Bring together all lines from the listing below that contain the string "reduced".

RECORDS SUPPLIED:
▬▬▬

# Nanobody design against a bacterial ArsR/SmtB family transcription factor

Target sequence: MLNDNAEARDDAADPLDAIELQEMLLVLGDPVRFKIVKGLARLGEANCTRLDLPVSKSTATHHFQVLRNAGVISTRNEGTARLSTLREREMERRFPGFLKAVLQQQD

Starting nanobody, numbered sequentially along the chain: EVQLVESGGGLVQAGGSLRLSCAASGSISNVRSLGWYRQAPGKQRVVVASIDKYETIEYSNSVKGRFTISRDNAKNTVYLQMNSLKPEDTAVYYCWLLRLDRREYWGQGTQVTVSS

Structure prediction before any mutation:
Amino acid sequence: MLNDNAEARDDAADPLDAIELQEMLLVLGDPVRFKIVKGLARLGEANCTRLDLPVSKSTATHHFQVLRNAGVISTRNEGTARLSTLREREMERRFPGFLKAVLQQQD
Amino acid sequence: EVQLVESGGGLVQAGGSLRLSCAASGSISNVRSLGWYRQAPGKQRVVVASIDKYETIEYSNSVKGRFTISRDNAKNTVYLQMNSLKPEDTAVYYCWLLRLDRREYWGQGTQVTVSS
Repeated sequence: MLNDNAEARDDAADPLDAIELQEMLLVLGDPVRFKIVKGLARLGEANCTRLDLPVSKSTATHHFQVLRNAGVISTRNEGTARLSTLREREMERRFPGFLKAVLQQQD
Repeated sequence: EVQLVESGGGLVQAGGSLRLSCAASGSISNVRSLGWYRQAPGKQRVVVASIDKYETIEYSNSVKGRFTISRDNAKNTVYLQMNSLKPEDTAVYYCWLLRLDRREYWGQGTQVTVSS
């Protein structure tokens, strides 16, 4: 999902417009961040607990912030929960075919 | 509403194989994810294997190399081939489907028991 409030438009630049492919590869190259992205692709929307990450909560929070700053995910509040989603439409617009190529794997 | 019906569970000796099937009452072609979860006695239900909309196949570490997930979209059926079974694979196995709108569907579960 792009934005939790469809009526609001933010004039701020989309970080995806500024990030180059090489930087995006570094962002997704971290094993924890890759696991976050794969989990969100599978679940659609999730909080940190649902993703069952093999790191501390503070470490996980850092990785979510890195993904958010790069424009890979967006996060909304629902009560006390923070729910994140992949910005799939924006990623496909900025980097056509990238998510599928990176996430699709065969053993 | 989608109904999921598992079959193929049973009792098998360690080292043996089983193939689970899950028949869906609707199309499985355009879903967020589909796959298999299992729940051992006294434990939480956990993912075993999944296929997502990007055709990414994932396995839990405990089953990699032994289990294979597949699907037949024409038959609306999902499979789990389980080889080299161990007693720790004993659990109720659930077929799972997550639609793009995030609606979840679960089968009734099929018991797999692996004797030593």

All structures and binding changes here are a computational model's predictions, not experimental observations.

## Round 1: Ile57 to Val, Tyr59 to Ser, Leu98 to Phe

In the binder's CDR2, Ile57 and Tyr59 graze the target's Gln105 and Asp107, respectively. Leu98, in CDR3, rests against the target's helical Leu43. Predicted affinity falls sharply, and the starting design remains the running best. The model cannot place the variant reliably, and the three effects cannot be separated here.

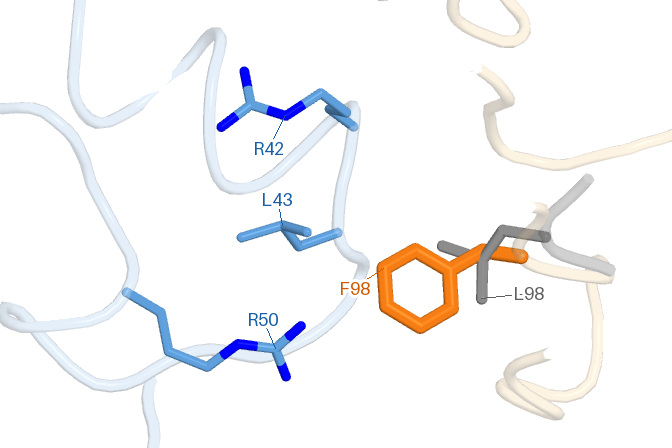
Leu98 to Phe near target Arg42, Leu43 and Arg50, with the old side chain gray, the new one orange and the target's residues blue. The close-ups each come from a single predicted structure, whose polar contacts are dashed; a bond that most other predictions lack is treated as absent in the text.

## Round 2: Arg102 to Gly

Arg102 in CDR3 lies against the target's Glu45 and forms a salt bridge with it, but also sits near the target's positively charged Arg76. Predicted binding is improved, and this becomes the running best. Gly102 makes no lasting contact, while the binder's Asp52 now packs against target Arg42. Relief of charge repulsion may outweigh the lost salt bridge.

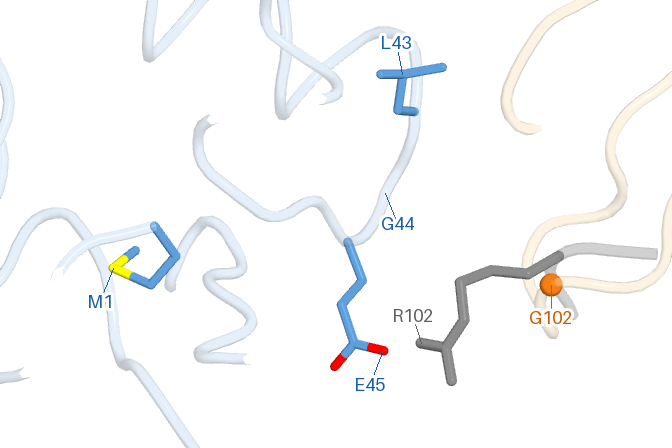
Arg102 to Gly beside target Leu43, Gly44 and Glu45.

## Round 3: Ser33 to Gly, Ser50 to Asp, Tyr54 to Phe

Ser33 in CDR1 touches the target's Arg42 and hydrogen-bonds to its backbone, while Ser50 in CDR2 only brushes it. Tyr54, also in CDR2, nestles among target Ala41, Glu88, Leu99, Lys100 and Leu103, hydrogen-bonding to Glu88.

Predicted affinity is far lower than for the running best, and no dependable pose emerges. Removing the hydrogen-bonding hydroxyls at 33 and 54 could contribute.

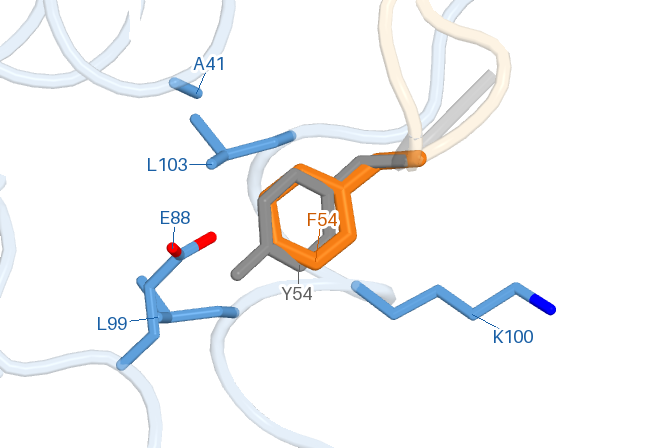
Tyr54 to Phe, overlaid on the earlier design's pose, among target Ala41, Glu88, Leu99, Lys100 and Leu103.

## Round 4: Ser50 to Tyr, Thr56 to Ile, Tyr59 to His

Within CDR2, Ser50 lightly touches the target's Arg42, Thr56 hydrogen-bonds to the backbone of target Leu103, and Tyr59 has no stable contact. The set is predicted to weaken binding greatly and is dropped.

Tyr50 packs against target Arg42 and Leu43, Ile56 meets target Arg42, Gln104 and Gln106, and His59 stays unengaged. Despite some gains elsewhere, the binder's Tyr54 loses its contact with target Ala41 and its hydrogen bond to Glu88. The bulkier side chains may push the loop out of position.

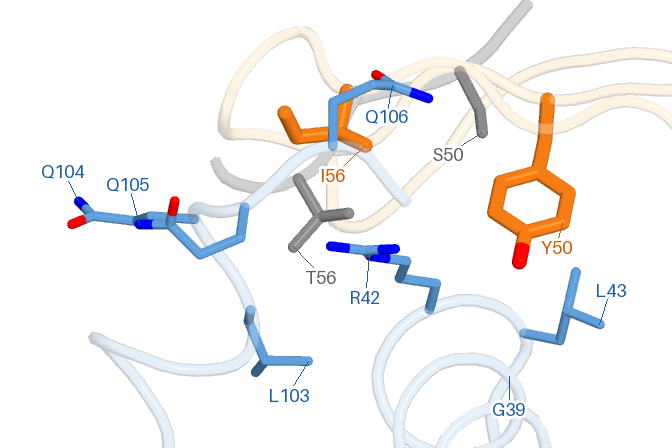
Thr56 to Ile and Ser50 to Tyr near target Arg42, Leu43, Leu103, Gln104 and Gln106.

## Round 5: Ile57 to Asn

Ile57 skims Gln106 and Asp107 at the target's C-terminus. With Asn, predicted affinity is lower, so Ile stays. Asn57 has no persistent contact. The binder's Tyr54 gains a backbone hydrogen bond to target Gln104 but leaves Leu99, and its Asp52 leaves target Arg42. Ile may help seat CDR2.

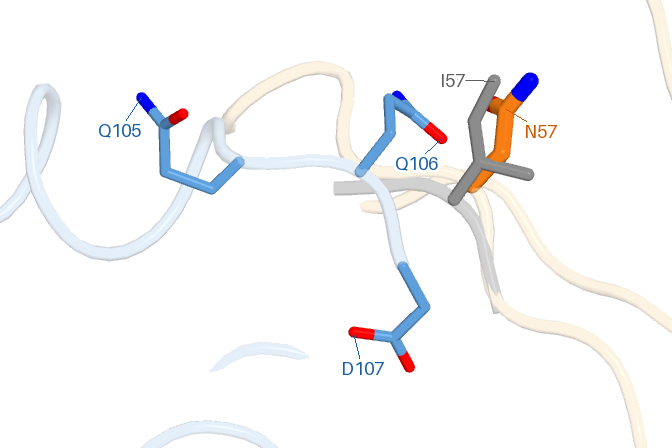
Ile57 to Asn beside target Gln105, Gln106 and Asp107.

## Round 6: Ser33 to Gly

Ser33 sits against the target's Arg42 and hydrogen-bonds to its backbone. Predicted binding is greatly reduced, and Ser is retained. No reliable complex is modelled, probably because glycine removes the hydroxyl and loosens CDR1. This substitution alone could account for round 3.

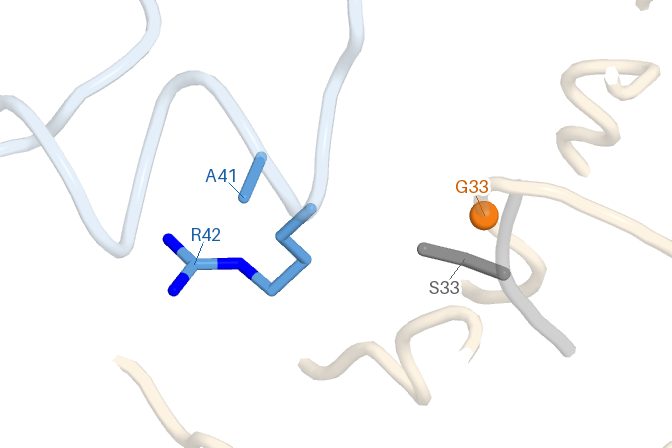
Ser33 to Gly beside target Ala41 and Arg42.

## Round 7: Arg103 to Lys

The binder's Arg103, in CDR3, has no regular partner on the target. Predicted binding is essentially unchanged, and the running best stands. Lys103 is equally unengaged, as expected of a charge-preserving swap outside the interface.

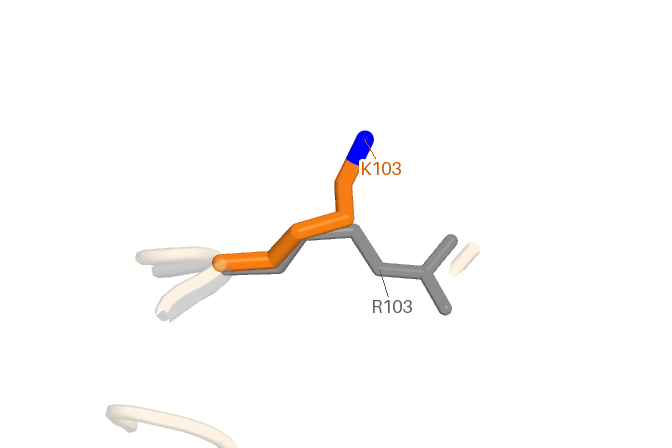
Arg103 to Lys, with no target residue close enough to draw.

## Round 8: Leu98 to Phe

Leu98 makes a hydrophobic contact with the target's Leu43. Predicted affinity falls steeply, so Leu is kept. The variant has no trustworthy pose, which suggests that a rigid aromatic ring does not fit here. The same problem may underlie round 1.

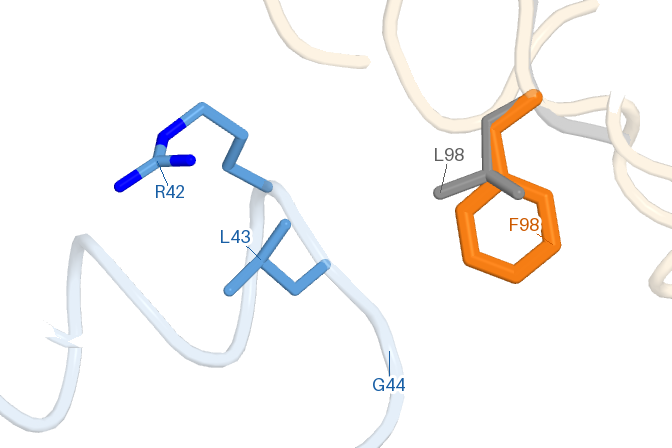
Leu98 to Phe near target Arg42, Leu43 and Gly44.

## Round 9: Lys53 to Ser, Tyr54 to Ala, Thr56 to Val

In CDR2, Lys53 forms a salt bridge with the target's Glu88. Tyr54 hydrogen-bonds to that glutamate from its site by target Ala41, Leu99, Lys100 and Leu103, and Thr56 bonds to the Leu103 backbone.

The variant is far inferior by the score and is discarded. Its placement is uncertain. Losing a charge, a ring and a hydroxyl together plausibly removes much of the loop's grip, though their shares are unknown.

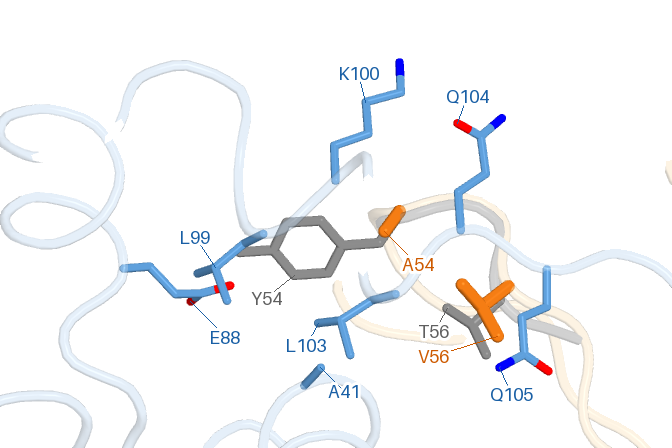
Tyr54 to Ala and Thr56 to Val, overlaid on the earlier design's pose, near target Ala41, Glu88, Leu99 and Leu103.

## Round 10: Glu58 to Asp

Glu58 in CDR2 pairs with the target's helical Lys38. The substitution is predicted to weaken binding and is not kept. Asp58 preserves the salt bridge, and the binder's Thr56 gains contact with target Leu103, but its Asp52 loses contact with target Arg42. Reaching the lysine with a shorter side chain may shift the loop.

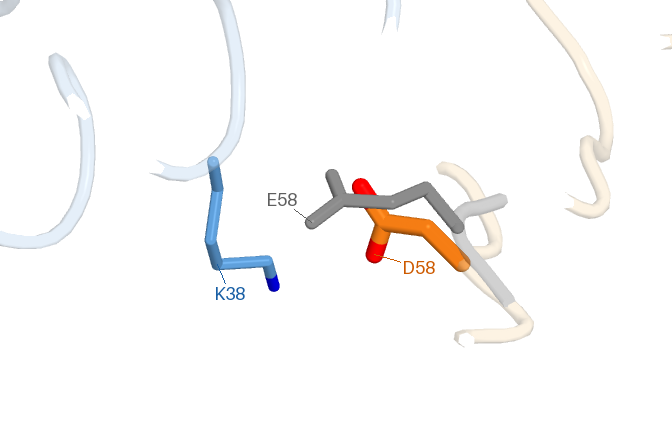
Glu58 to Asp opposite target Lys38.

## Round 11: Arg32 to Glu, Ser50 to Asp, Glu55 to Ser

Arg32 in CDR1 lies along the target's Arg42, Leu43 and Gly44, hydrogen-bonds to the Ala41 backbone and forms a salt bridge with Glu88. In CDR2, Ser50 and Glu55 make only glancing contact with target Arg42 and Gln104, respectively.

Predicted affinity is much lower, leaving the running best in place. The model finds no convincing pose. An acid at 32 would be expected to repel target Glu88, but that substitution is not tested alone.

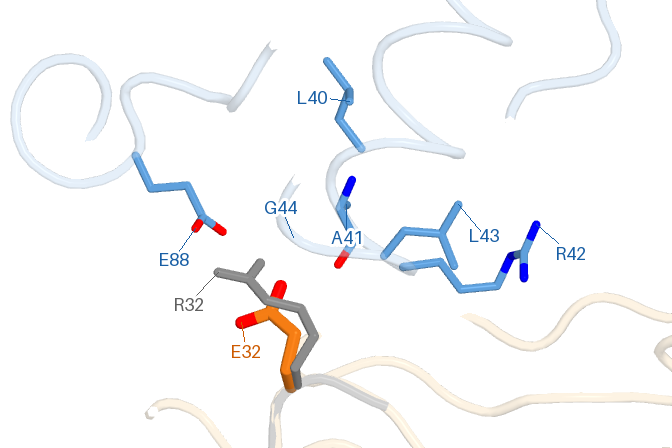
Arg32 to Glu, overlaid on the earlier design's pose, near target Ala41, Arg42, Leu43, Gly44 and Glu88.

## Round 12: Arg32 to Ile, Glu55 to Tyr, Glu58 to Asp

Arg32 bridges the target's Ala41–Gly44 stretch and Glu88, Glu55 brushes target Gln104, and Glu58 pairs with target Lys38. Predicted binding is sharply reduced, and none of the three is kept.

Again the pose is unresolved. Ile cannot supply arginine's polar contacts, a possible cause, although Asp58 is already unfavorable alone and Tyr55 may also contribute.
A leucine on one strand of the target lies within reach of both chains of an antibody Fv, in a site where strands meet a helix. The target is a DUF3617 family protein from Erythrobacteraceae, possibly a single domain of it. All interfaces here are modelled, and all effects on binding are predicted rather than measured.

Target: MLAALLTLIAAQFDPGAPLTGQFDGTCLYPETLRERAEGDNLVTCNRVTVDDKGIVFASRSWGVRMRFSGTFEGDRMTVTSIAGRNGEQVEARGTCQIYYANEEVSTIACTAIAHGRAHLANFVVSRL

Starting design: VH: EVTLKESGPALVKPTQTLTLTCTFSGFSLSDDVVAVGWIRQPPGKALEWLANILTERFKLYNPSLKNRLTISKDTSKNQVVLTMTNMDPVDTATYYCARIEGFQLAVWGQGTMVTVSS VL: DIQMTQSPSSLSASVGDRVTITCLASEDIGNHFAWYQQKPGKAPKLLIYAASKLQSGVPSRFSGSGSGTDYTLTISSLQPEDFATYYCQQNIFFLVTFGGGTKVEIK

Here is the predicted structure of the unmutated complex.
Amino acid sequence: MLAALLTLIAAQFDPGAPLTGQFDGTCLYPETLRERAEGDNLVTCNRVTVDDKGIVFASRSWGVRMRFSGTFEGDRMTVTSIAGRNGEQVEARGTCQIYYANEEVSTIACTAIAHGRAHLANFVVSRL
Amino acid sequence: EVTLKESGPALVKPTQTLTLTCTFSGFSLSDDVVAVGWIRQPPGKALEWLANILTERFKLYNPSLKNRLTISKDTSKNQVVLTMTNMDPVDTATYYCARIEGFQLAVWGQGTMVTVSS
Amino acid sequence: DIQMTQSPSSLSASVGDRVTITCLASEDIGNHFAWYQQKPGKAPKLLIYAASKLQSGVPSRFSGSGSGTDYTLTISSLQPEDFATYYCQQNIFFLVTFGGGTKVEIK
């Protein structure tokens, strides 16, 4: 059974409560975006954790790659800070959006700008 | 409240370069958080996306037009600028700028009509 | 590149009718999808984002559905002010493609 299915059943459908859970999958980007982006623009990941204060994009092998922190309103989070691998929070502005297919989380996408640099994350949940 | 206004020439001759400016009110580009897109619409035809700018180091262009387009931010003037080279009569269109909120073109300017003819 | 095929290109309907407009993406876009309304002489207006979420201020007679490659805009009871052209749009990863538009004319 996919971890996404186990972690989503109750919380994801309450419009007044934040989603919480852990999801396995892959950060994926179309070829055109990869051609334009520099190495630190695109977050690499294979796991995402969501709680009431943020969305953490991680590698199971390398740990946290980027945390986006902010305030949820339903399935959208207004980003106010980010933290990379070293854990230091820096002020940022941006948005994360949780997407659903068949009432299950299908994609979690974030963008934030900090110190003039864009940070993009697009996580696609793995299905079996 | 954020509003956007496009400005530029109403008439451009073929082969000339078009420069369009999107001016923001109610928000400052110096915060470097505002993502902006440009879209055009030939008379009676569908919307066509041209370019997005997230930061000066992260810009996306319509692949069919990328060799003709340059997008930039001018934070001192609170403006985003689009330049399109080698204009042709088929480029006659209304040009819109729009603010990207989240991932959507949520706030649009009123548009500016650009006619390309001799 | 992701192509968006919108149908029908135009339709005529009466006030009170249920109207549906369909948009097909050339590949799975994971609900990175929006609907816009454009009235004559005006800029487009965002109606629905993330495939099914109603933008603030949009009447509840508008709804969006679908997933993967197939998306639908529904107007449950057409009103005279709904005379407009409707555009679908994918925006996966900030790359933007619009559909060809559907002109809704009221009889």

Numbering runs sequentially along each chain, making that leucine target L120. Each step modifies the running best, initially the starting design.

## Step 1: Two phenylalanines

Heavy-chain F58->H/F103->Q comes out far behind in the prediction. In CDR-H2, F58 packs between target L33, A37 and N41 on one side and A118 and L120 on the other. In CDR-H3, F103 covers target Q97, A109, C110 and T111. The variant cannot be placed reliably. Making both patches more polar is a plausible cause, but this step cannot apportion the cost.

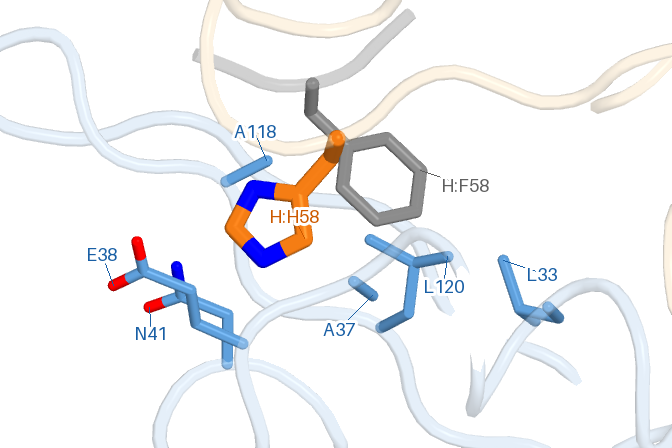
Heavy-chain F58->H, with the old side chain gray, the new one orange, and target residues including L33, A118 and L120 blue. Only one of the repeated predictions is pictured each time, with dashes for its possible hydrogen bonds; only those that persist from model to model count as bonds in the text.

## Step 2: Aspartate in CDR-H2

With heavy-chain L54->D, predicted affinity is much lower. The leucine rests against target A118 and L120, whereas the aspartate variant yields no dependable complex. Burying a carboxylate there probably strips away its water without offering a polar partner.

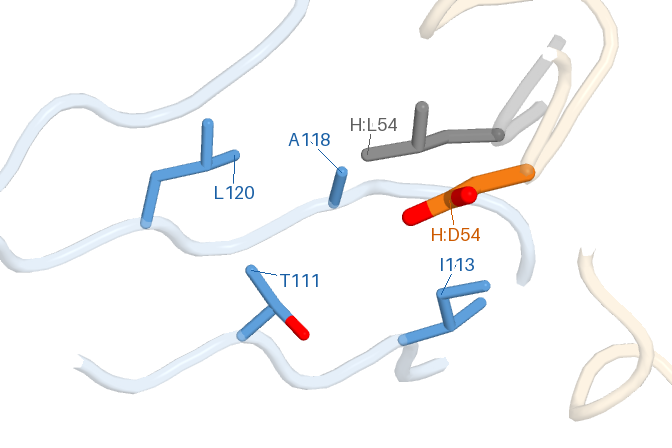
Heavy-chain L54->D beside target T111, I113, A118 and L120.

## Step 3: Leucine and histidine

▬▬▬

TASK SOLUTION:
Ser33 sits against the target's Arg42 and hydrogen-bonds to its backbone. Predicted binding is greatly reduced, and Ser is retained. No reliable complex is modelled, probably because glycine removes the hydroxyl and loosens CDR1. This substitution alone could account for round 3.
Arg32 bridges the target's Ala41–Gly44 stretch and Glu88, Glu55 brushes target Gln104, and Glu58 pairs with target Lys38. Predicted binding is sharply reduced, and none of the three is kept.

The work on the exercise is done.